On 27 April, the police picked up Zubair Ahmed, a freelance journalist based in the Andaman and Nicobar Islands, near Bambooflat, a town in the South Andaman Island. Ahmed is also the former editor of the now-defunct English weekly Light of Andamans. A day earlier he had tweeted about families being put under quarantine after they receiving phone calls from relatives who had tested positive for COVID-19. The tweet came a day after the Andaman Chronicle, an English daily based in the island, reported that a family was put under quarantine for having contacted a COVID-19 patient over phone. He was taken to the Aberdeen police station and was informed that he was being arrested under sections 51 and 55 of the Disaster Management Act, 2005, which pertain to offences relating to any functions laid down under the DMA. He was also charged under several sections of the Indian penal code including—section 188 which deals with “disobedience to order duly promulgated by public servant”, 269 for “negligent act likely to spread infection of disease dangerous to life” and 505(1) (b) which refers to “whoever makes, publishes or circulates any statement, rumour or report with intent to cause fear or alarm among the public,” among other sections. Ahmed was then produced before the additional district magistrate and detained at the Aberdeen police station. He was granted bail the next day.
The arrest of Ahmed has been only a part of the deterioration of press freedom in Andaman and Nicobar where journalists said they experienced frequent government hostility in the past few months. Independent media houses were not getting responses from authorities when questioned about policy decisions and individual government officers refused to speak to journalists fearing disciplinary action. Newspapers and journalists that reported critically about the administration’s management of the COVID-19 crisis were also facing legal sanctions and complaints from the Directorate of Information Publicity and Tourism—or DIPT—the primary public relations organ of the government, for their work. There has also been a reduction in government advertising which is financially starving small independent newspapers.

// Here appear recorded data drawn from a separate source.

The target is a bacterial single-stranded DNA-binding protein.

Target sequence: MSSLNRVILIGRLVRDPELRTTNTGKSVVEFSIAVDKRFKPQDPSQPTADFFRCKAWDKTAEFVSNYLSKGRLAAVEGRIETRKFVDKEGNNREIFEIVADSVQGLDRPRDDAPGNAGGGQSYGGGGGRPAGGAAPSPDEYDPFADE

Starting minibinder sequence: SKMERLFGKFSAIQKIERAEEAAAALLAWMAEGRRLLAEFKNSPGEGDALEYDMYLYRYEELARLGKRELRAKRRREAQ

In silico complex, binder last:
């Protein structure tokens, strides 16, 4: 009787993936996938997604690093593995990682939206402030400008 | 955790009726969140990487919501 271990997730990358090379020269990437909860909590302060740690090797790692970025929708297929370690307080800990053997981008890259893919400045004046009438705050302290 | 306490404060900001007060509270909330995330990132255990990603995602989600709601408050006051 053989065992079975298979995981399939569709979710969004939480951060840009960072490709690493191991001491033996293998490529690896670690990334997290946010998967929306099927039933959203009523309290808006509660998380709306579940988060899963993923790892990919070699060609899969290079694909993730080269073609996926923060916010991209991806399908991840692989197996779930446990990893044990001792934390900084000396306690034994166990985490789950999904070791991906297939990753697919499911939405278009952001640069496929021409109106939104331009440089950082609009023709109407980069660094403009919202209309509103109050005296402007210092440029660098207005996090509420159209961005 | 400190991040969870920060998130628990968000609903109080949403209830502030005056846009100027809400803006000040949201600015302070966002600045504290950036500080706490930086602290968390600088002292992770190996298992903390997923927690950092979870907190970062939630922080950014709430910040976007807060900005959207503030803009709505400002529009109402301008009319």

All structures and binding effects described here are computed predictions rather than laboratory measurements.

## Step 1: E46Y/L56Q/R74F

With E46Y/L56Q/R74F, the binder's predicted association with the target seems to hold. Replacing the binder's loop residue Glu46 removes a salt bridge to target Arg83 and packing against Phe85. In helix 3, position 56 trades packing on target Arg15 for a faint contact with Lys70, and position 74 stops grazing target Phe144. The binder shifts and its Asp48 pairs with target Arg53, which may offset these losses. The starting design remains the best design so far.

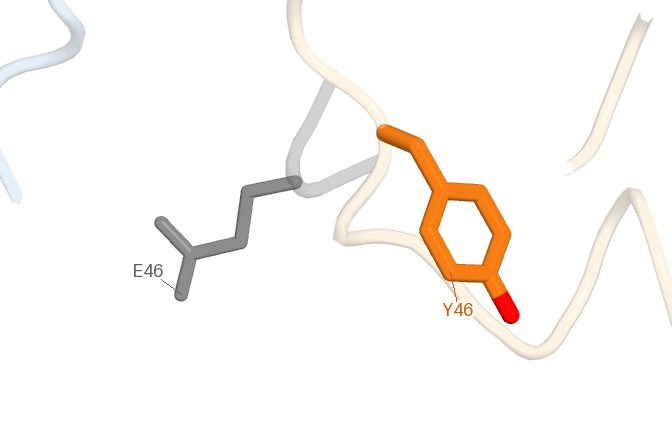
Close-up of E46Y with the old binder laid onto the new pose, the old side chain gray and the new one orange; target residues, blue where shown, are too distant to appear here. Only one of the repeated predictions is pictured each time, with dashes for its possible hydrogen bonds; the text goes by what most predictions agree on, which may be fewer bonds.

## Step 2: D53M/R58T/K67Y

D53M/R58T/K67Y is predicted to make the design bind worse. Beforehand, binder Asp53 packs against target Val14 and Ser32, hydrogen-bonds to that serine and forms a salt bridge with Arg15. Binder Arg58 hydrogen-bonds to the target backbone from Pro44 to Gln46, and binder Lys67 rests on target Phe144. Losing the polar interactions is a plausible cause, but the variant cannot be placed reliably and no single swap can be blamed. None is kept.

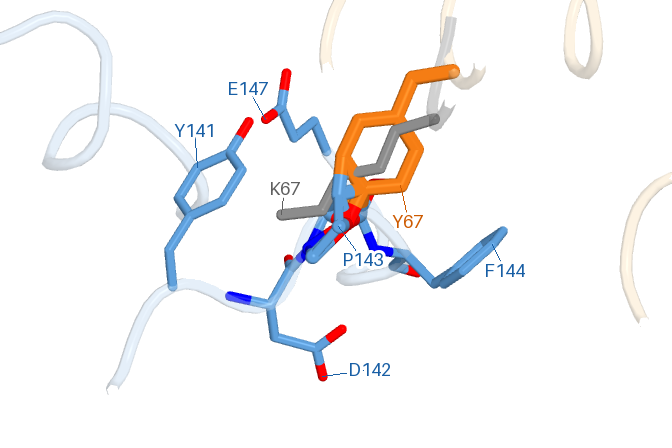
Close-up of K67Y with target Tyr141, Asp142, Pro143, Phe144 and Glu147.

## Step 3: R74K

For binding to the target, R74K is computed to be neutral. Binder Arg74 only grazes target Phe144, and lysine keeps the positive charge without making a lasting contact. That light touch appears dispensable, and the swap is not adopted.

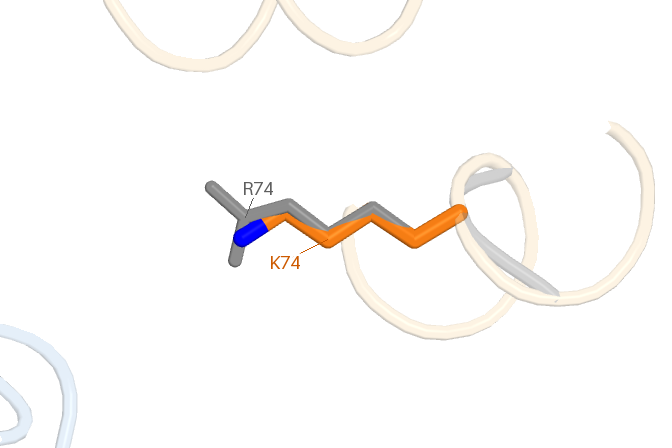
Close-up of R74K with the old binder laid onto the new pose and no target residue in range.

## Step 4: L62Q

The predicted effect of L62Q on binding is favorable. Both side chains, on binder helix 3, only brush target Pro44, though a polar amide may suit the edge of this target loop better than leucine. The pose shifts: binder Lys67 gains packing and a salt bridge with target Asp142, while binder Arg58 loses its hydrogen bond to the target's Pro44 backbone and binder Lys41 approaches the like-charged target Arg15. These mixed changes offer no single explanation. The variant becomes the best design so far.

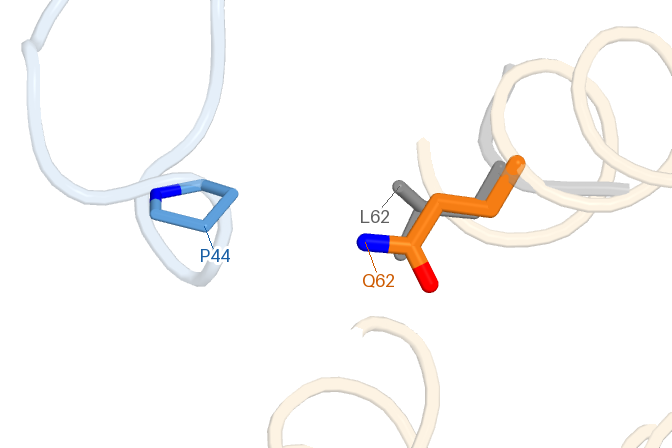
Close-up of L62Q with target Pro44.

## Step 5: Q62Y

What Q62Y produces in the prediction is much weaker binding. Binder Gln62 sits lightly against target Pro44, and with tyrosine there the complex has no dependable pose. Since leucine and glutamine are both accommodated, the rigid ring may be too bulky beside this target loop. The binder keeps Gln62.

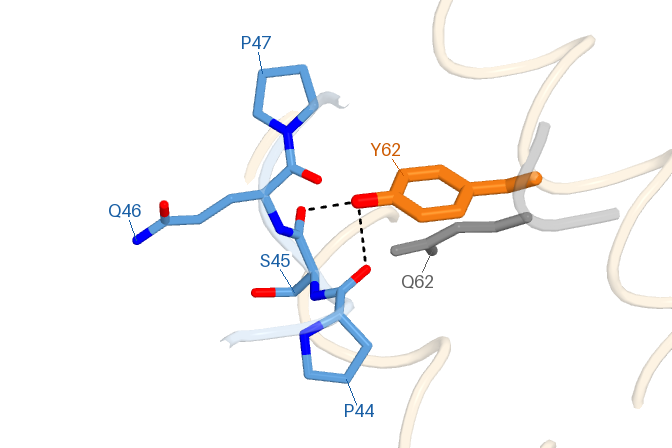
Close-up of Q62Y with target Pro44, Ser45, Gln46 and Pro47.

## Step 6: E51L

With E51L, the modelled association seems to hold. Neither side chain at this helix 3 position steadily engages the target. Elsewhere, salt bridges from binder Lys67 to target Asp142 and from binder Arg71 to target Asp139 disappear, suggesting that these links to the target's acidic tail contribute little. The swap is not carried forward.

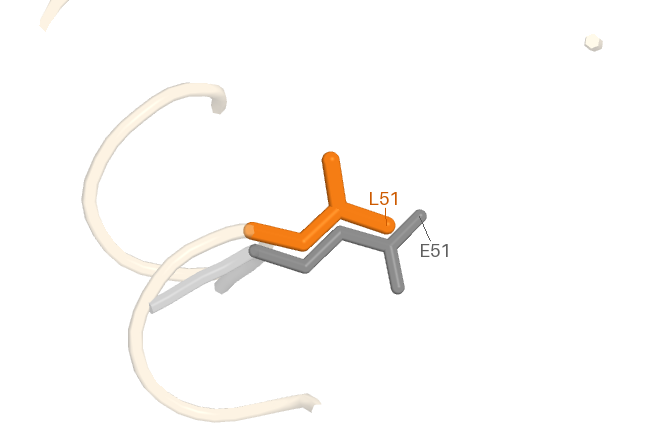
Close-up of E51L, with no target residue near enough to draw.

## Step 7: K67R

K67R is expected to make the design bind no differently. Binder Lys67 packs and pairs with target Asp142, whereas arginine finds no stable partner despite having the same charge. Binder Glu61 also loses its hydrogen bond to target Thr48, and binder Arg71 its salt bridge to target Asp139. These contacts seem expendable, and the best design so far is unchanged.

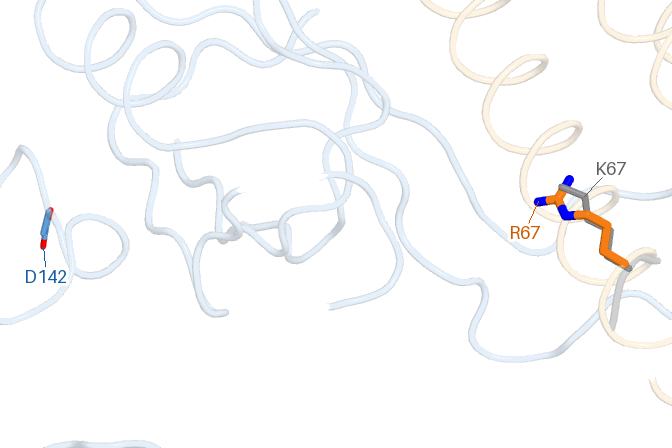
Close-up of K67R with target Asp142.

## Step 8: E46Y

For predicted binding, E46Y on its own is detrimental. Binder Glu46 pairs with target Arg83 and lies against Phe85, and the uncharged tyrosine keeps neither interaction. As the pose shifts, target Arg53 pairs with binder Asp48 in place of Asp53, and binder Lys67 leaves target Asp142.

On 26 April, the Andaman Chronicle carried a news report on four people of a family being put under home quarantine by the district administration. A 79-year-old from Haddo, a town in South Andaman, had spoken over the phone with a relative who had tested positive for the coronavirus. “He just wanted to ask about the well-being of the relative over phone,” Denis Giles, the editor of Andaman Chronicle, told me. “Within hours, the authorities landed up at their home and put them on home quarantine for 28 days without any explanation.” The Andaman Chronicle had quoted one of the relatives saying, “is it that we are home quarantined just because my father-in-law spoke to his relative (a corona positive case) to enquire about his well-being? I fail to understand how a telephonic conversation with a corona positive person can land anyone in home quarantine.”